3. System software design

The software system of the Internet of Things logistics vehicle-mounted terminal uses the embedded Linux operating system as the development platform. First build the Linux operating system on the PC, and then set up a cross-compilation environment. In this process, GPS positioning information, GPRS wireless transmission, image collection, RFID identification information collection, etc. are all written on the PC using C language, and then cross-compiled to generate executable files and run on the S3C6410.

3.1 GPS module

The GPS module program is the key and foundation of this system. It mainly completes the automatic collection of information such as longitude and latitude, vehicle speed, acceleration, altitude, and azimuth. After opening the device, you first need to initialize the serial port, set the baud rate, data bits, stop bits, check bits and other parameters, then open the serial port to read the original GPS information, and finally call the function gps_phame(char*line, GPS_INF0*GPS); Analyze GPS information.

3.2 GPRS module

The GPRS module program is the key and foundation for realizing remote wireless networking and real-time data communication. It mainly completes functions such as interactive data communication, SMS receiving and sending, online data updating, and dispatch center remote command control. In order to take into account both data communication and SMS sending and receiving functions, the GPRS module does not use TCP/IP transparent transmission mode, but works in AT command mode. Data communication uses TCP/IP protocol. The communication format is custom PDU double-byte encoding mode. SMS uses International standard PDU data format.

3.3 Trip playback

This system can locate the vehicle in real time and store the driving route in nand flash. The video information is collected at the vehicle terminal. The video information can also be stored in nand flash and the driving route information can be played back.

3.4 Image acquisition module

This system uses the Linux2.6.36 kernel, which uses the UVC driver v412 (short for video4linux2) framework. v412 provides a set of interface specifications for Linux video device programs, including a set of data structures and underlying v412 driver interfaces.

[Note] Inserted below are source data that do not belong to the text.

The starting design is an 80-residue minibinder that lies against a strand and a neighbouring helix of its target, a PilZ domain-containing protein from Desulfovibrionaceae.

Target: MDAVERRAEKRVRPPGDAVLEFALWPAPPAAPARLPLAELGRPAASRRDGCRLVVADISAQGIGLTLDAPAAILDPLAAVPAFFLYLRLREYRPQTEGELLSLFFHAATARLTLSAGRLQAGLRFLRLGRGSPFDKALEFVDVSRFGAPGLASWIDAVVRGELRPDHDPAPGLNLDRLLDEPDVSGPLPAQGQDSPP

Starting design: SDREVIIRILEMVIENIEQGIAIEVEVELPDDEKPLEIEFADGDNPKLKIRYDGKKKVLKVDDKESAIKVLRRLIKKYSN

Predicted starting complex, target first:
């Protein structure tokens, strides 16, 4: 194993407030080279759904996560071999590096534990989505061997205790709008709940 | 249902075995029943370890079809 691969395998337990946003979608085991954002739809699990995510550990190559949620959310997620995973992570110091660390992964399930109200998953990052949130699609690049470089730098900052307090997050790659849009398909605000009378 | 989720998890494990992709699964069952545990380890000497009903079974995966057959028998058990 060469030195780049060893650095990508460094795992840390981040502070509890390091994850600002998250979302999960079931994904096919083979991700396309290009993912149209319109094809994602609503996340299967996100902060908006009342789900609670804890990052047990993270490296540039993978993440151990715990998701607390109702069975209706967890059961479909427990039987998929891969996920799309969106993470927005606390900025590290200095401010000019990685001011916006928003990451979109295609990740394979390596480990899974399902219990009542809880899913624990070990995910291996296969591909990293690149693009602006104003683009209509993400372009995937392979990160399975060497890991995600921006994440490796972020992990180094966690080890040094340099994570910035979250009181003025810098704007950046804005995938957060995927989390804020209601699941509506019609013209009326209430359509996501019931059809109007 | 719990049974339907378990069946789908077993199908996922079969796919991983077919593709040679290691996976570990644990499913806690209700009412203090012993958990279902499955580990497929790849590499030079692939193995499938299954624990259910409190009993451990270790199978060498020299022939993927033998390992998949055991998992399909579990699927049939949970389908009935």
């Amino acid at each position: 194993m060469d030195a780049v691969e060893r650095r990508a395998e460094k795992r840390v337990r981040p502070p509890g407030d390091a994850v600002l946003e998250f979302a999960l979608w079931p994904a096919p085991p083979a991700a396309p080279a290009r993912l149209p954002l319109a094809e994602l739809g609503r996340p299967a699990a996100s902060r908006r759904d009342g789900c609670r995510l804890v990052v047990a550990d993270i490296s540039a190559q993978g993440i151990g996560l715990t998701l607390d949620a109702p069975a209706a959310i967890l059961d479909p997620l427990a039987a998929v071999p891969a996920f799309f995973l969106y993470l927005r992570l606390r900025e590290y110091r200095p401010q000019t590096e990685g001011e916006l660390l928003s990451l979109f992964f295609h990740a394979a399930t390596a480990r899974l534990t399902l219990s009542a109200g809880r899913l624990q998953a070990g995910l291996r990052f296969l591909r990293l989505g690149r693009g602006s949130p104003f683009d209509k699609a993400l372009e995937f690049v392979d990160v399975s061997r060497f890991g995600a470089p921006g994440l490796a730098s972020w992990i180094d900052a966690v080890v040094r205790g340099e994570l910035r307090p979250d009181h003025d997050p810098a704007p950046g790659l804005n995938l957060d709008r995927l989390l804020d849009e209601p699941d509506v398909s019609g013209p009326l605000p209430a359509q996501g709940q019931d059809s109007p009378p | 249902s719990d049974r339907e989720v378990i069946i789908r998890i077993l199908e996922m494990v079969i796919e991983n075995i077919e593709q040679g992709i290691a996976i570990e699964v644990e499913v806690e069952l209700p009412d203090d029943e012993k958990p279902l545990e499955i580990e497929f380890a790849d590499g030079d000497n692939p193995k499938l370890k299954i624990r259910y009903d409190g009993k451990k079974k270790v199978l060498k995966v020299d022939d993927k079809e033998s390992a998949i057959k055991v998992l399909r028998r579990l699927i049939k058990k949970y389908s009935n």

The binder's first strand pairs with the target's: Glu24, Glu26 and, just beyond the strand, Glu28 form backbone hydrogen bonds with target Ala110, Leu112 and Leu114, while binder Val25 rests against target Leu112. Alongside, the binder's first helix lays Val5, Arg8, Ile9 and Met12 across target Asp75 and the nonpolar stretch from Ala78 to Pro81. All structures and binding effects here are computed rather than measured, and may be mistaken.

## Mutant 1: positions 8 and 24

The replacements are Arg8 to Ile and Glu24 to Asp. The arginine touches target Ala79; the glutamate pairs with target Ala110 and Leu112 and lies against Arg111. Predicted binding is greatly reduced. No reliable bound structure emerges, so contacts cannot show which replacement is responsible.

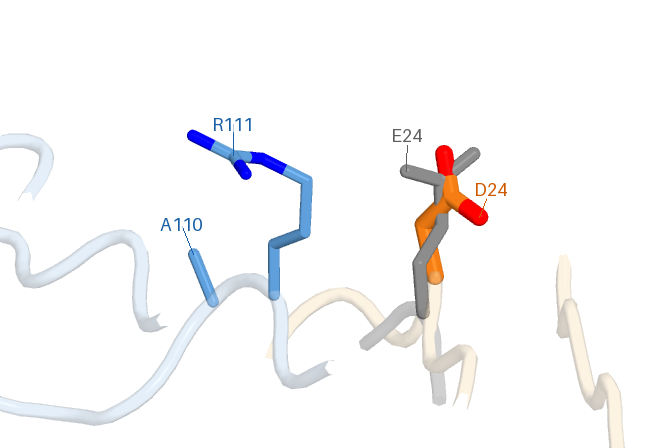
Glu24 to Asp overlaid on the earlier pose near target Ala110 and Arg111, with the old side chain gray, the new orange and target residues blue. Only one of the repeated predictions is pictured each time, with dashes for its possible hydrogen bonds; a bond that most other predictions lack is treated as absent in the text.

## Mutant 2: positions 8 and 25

3.5 Collection of identification information

nRF24L01 communicates with the Linux system through the UART serial port. It can receive data from 6 different channels in the receiving mode. The nRF24L01 set to the receiving mode can identify these 6 transmitters. The nRF24L01 records the address after confirming receipt of the data. The address sends a response signal to the target address, and data channel 0 at the sending end is used to receive the response signal.

nRF24L01 initialization part of the code is as follows:

4 Results and analysis

The upper computer monitoring and control operation interface of this system is developed in Java language. The management platform combines GIS information to display the geographical location of the currently monitored vehicles in real time to facilitate querying of relevant information and effective supervision.

5 Conclusion

This article proposes an Internet of Things vehicle terminal system based on RFID technology, selects the embedded Linux operating system and S3C6410 processor as the software and hardware platform, and successfully develops a prototype. Through real-time remote monitoring of vehicles of logistics companies, logistics efficiency can be improved and logistics costs can be saved; through vehicle positioning, vehicle condition information monitoring and other functions, the entire driving process of vehicles can be monitored to improve driving safety. The use of RFID-based IoT logistics vehicle-mounted terminals introduces advanced Logistics Management concepts into the production and operation process. At the same time, because the system uses a wireless network, real-time communication with the control center can be achieved as long as it is within the coverage of the GPRS network, which is very good The realization of real-time precise positioning monitoring has very practical value.